In a paper cowritten with colleagues from Yale and Texas A&M, Hutyra forecasts a tripling of urban spaces worldwide by 2030 and maps, for the first time, where all those people will cluster (notably, Africa, China, and India). The expected growth, at 463,000 square miles, is “more urban land expansion than in all of history.” The report warns that it could threaten hundreds of plant and animal species with extinction, denude forests, and accelerate climate change. Hutyra says that almost 75 percent of man-made greenhouse gas emissions originate in cities.

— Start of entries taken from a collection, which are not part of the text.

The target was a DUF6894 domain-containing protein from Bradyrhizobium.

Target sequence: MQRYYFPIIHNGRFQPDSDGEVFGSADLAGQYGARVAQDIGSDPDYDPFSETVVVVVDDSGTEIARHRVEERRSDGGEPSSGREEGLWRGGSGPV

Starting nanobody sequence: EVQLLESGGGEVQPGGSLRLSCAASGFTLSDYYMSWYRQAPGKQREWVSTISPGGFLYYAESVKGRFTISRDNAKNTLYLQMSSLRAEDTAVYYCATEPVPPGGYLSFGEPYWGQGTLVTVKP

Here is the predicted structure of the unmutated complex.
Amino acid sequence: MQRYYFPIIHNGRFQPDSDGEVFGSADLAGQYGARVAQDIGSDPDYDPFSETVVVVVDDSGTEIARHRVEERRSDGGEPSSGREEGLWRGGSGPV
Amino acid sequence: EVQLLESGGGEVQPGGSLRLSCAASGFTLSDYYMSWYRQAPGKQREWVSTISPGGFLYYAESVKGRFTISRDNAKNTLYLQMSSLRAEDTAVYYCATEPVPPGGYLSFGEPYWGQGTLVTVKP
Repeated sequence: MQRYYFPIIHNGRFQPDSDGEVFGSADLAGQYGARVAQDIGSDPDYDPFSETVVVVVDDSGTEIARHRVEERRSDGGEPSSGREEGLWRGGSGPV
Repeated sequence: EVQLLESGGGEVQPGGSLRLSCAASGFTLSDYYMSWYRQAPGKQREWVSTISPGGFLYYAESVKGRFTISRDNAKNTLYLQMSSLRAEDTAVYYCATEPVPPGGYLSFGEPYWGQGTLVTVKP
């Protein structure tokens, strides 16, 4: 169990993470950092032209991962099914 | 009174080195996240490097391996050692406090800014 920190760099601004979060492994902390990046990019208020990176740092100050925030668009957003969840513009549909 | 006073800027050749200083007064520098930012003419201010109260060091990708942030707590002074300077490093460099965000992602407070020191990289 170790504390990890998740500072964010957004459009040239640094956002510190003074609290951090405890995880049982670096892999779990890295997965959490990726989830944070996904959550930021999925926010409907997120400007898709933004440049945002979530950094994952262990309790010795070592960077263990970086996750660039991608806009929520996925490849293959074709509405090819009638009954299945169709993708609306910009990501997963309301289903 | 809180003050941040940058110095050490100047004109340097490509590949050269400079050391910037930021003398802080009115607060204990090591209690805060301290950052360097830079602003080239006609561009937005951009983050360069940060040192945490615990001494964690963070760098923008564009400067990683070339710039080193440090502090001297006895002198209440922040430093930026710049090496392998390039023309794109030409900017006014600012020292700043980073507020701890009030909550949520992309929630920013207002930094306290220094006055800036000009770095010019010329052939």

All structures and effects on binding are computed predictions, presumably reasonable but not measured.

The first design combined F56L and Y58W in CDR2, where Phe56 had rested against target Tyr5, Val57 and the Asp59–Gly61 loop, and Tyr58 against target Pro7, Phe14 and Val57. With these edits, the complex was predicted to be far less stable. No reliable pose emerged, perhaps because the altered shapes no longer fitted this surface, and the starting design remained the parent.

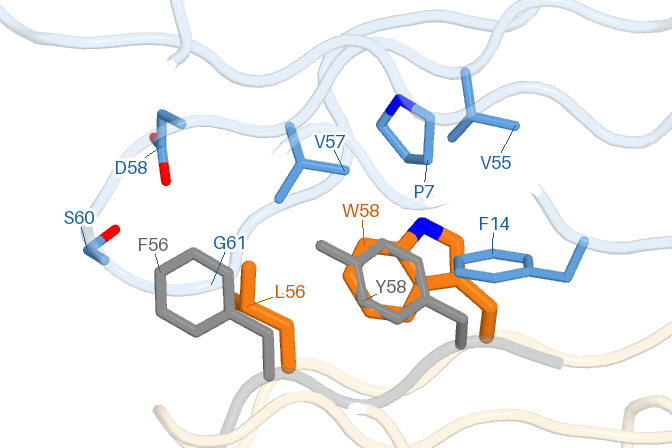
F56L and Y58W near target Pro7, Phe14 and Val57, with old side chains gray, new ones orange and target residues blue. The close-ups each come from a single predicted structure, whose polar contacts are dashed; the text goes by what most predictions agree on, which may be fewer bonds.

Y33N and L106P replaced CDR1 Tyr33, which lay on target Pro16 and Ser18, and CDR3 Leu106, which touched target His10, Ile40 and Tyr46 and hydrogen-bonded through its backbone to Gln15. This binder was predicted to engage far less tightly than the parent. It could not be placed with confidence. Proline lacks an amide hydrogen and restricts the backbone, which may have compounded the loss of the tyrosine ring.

Other researchers—from the United Nations to the U.S. Census Bureau to nonprofits—have predicted population and urban explosions before, but Hutyra’s is the first study to forecast where the projected five billion new urbanites will live and the first to look at the potential mayhem “on biodiversity and vegetation losses,” she says.

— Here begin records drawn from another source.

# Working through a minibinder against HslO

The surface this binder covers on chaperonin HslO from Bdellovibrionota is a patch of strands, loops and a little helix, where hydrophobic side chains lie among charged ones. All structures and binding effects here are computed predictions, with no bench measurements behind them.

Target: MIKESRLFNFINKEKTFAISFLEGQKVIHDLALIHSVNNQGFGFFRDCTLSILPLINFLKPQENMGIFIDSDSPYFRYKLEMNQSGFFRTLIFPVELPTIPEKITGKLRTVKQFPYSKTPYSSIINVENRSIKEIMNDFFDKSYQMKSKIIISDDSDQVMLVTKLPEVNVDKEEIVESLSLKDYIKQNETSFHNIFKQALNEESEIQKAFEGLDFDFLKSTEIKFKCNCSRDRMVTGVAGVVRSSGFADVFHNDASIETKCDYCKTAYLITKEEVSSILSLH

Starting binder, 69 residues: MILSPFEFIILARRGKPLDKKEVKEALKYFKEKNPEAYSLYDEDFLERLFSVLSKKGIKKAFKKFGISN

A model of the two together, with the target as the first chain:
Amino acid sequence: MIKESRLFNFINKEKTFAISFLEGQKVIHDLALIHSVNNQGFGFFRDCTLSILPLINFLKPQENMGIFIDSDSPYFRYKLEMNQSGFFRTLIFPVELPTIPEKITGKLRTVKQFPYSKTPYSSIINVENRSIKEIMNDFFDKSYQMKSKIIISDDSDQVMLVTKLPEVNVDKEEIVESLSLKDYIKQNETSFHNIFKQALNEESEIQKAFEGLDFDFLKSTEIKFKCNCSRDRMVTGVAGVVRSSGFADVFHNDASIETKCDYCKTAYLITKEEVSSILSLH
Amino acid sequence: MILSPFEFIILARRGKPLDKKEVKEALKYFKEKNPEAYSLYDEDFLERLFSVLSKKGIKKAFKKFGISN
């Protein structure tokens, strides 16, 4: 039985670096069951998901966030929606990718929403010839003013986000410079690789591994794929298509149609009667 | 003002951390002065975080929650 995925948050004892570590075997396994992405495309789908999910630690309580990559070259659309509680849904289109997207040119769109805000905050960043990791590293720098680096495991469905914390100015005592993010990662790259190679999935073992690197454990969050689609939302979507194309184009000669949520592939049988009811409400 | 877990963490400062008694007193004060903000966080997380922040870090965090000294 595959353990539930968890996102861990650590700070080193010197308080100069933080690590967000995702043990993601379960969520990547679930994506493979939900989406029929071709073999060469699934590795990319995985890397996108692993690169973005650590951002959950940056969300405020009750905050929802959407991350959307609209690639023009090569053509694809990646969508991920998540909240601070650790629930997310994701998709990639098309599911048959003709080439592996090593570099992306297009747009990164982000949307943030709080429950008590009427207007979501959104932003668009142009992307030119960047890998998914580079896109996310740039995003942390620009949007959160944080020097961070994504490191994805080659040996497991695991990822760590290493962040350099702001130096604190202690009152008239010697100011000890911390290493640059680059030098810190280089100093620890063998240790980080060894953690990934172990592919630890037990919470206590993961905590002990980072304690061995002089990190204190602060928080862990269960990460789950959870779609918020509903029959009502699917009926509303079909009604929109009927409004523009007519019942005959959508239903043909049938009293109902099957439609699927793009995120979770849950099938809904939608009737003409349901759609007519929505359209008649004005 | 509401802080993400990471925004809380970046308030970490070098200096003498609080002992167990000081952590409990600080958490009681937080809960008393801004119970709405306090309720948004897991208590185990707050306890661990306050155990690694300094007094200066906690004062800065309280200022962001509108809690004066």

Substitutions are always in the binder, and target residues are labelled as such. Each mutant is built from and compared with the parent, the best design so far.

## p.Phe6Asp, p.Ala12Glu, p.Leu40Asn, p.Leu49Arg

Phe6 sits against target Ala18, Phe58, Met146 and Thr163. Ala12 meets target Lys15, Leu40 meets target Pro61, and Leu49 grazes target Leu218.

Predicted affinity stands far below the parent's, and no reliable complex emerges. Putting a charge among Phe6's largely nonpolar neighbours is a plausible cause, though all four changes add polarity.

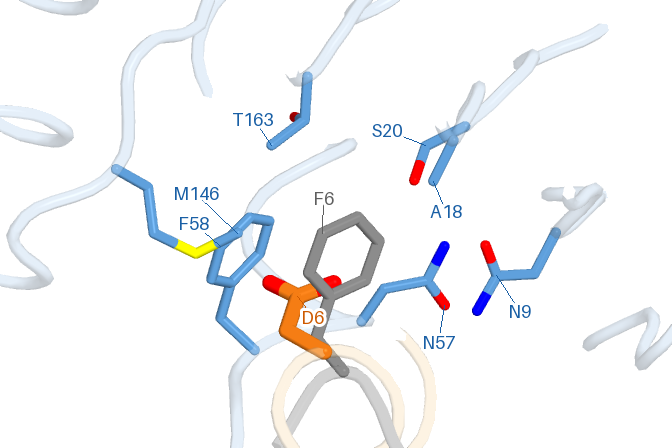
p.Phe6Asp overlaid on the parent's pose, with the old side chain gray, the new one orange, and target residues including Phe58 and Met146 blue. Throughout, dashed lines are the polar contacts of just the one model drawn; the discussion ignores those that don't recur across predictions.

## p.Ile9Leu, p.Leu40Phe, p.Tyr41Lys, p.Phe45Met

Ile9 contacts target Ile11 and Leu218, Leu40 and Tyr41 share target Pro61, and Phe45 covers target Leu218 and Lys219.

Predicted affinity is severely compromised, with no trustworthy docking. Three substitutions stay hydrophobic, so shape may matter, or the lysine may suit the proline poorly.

Part of the expansion, as well as its enabler, will be an infrastructure boom—roads, water and sanitary plants, energy and transportation systems—that could cost up to $30 trillion by 2030. “Development often follows roads and the availability of resources” such as energy and water, says Hutyra. “We will be locked in to many of our infrastructure and energy choices for these new cities for many years to come.”

“Although urban land cover is a small fraction of the total Earth surface, urban areas drive global environmental change,” the authors write in their paper, published in September 2012 in the online Proceedings of the National Academy of Sciences. “Land-cover change could lead to the loss of up to 4 percent of the species in some of the most biologically diverse areas around the world.”

Hutyra’s is the first study to forecast where the projected five billion new urbanites will live.

To spare the environment, Hutyra says, cities of the future should avoid urban sprawl and use environmentally friendly energy sources. “Unfortunately, there is no universal best formula for development,” she says. “Local availability, climate, ecology, and social preferences need to be considered for sustainable urban planning.”

The researchers, who looked at the history of urban growth and at population and gross domestic product forecasts by the United Nations and its Intergovernmental Panel on Climate Change, acknowledge the clouds in their crystal ball: “History has proven some past projections of population growth”—a key engine of urbanization—“to be grossly inaccurate, and there still remain large uncertainties around population-growth estimates.”

Hutyra cites the 1968 best seller The Population Bomb, in which Stanford biologist Paul Ehrlich cautioned, in a way reminiscent of Chicken Little, that the 1970s would see mass starvation, rampant disease, and social turmoil from overpopulation. “Thankfully,” she says, “many of the predictions did not come to pass. Population growth rates and dynamics are notoriously difficult to predict as a whole, much less in a spatially specific manner,” as in her study.

The researchers note that their findings exclude another, potentially significant engine of Africa’s urbanization—the continent’s hard-to-measure black-market economy. They also didn’t study urbanization’s potential indirect hits to the environment. For example, city dwellers eat more meat than rural residents, and meat production requires vast energy production.

Hutyra’s bottom line: the future health of the planet is up to us.

“Our choices in where and how we develop our future cities will determine the environmental impacts,” she says. “We certainly have opportunities to change the future.”